林琳所喜不自胜,简行舟脸上没表情,一直揽着她走到停车场,贴心的打开车门让她先上去。
左承往车里看了一眼:“确定?”
“不会。”他转身上车。
会所三楼走廊尽头的窗边站着一个人,这个玩味的看着楼下的这一幕。
他手里的烟一点一点的燃尽,直到车子驶离消失在视线里才捻灭离开。
令林琳没有想到的是车才开出去没多久,在一个繁华的地段简行舟便让司机停在路边,让她下车自己打车回去。
“不可以吗?”
“今天没兴致。”
“那改天...”
“再说。”
那就是遥遥无期。
或许在这之前,下一个身边的人就不再是她。
至今还没有人被他带回过家,连去酒店也多数时候也是做做样子。
没有婚礼,程琳觉得这太亏欠蔚姝,亲自打电话邀请她一起逛街,为她置办珠宝首饰。
身上的痕迹怎么都遮掩不住,可她又不好拒绝未来婆婆,只能在脖子上打厚厚的遮瑕,挑选衬衫把扣子都扣上。

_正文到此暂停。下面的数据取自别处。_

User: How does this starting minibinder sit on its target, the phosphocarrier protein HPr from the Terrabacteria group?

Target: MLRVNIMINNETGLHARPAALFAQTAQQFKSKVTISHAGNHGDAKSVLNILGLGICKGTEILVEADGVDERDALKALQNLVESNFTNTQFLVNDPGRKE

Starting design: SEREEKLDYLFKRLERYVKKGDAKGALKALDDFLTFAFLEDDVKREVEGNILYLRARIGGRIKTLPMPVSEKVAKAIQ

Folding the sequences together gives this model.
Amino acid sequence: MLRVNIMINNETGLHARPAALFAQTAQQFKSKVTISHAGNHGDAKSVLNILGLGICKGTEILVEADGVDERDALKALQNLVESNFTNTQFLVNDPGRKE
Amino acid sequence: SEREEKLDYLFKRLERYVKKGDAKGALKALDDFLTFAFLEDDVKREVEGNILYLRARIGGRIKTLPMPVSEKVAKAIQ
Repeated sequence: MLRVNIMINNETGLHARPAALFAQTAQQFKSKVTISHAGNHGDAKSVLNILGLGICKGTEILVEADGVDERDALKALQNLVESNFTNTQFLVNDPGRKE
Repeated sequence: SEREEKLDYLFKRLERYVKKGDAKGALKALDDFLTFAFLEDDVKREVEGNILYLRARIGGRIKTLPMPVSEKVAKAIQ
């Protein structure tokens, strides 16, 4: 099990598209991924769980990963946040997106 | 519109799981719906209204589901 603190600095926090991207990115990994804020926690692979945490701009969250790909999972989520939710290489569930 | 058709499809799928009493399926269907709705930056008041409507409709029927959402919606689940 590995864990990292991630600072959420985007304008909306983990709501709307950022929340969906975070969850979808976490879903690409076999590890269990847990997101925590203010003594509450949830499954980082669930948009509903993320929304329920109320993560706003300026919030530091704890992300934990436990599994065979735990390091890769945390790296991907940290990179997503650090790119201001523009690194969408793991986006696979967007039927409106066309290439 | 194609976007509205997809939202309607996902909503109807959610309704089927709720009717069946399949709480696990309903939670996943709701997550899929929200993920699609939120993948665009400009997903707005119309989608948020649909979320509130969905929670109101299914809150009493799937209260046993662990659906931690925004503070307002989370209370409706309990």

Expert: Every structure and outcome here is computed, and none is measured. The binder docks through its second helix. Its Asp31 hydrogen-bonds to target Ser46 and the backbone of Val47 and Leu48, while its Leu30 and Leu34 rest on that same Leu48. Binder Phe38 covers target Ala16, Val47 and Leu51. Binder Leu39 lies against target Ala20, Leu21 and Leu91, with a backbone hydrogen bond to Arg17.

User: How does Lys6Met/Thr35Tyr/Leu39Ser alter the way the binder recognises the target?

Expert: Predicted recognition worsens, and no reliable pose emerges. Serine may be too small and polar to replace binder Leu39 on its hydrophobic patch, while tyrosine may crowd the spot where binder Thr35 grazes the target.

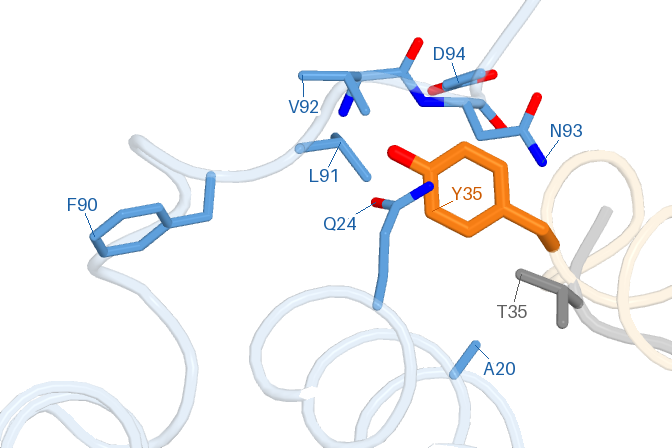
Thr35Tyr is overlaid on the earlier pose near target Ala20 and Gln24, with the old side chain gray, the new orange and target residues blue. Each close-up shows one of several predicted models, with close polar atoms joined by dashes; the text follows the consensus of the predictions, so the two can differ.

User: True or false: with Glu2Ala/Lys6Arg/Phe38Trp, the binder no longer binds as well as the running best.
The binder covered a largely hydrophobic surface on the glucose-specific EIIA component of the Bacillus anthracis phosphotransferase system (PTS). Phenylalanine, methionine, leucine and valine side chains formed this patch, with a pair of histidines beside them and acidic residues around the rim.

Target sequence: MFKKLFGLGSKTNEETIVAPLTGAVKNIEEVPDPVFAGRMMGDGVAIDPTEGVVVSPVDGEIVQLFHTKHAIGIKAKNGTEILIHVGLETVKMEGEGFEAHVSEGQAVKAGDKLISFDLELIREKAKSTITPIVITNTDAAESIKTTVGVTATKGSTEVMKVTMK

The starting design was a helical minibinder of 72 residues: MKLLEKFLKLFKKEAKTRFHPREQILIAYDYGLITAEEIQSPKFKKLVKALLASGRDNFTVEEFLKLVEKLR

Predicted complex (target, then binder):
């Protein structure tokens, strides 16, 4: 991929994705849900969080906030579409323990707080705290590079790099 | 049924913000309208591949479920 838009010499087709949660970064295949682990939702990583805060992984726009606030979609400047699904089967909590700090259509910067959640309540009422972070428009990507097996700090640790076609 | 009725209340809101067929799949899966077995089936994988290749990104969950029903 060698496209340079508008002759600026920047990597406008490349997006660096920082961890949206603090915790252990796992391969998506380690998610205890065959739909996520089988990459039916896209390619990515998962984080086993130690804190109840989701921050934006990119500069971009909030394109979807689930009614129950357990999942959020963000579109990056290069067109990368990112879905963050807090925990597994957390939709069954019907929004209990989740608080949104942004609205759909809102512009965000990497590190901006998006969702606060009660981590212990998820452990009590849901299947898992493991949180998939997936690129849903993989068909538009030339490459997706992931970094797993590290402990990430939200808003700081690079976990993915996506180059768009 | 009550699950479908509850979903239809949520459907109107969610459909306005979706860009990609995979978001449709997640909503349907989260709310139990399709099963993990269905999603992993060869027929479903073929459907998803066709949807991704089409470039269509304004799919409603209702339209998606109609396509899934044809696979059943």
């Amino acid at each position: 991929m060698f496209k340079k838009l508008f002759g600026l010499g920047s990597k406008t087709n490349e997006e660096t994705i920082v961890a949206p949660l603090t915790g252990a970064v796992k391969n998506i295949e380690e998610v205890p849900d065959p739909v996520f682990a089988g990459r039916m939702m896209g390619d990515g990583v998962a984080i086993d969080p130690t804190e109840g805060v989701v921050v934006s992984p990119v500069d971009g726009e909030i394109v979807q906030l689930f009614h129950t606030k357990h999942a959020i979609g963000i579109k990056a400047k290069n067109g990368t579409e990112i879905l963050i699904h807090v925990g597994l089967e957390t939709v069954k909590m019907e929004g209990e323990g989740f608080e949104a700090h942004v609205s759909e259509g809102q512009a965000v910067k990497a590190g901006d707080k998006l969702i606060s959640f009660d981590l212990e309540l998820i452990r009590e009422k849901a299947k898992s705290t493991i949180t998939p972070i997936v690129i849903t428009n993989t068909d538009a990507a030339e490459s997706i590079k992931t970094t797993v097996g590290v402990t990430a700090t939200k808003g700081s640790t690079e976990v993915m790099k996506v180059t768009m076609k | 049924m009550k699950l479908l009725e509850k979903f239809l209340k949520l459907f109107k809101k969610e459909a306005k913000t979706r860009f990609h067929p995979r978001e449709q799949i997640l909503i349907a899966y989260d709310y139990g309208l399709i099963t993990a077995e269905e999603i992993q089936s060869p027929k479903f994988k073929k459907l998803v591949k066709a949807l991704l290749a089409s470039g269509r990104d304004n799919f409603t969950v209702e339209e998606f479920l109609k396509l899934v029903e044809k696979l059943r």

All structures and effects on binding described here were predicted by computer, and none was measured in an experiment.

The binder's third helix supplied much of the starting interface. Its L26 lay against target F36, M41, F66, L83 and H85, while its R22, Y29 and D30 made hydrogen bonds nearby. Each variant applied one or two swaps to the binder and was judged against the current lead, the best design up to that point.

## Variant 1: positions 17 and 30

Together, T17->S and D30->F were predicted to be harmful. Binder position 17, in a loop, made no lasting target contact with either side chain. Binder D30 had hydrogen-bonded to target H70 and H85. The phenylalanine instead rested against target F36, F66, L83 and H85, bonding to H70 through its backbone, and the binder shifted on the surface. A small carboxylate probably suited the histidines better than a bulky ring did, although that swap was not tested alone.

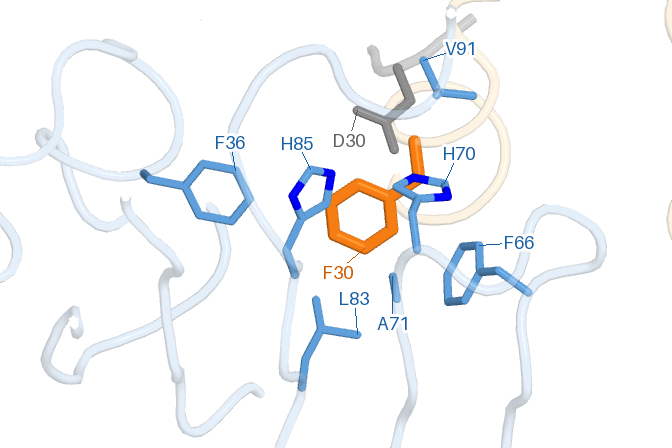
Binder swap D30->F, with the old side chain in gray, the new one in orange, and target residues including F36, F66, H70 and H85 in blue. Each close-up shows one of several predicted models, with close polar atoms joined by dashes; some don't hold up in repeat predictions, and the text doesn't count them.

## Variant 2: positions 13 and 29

“小姝,喜欢什么就拿出来试戴,别的你不用管。”程悦热情的站在柜台前为她挑选合适的项链。
蔚姝笑着点头“谢谢阿姨。”
对方大气可她不贪心,挑选的款式和价格都中规中矩,也不多要。
“女士,这款很适合您呢!”柜姐举着镜子让她看。
程悦打量着满意的点点头“我儿媳妇戴什么都好看,不着急我们多看多试,这条也看看。”
“阿姨您坐着休息一会儿,让她们来就好,穿着高跟鞋累人。”
程悦抬手替她把头发撩起来:“还是女儿好,行舟就没这么贴心,一天就知道忙工作,也不陪我逛街。”
蔚姝心里发虚,怕她累,更怕她看见什么。
她也希望能跟婆婆处好关系:“以后我多陪您。”
程悦拉着她的手满是欢喜:“哎,我真是越来越喜欢你了小姝,将来可得给我生个孙女儿。”
蔚姝讪笑着说好。
心底叹气:这不是我一个人就可以的,还得看您儿子的态度,就目前而言短时间内实现不了。
简行舟上次跟她吃过饭后就再也没有联系过她。
蔚姝也不想自讨没趣,脸皮还没有厚到那种程度,没有回应的主动叫扰,他也一定很烦。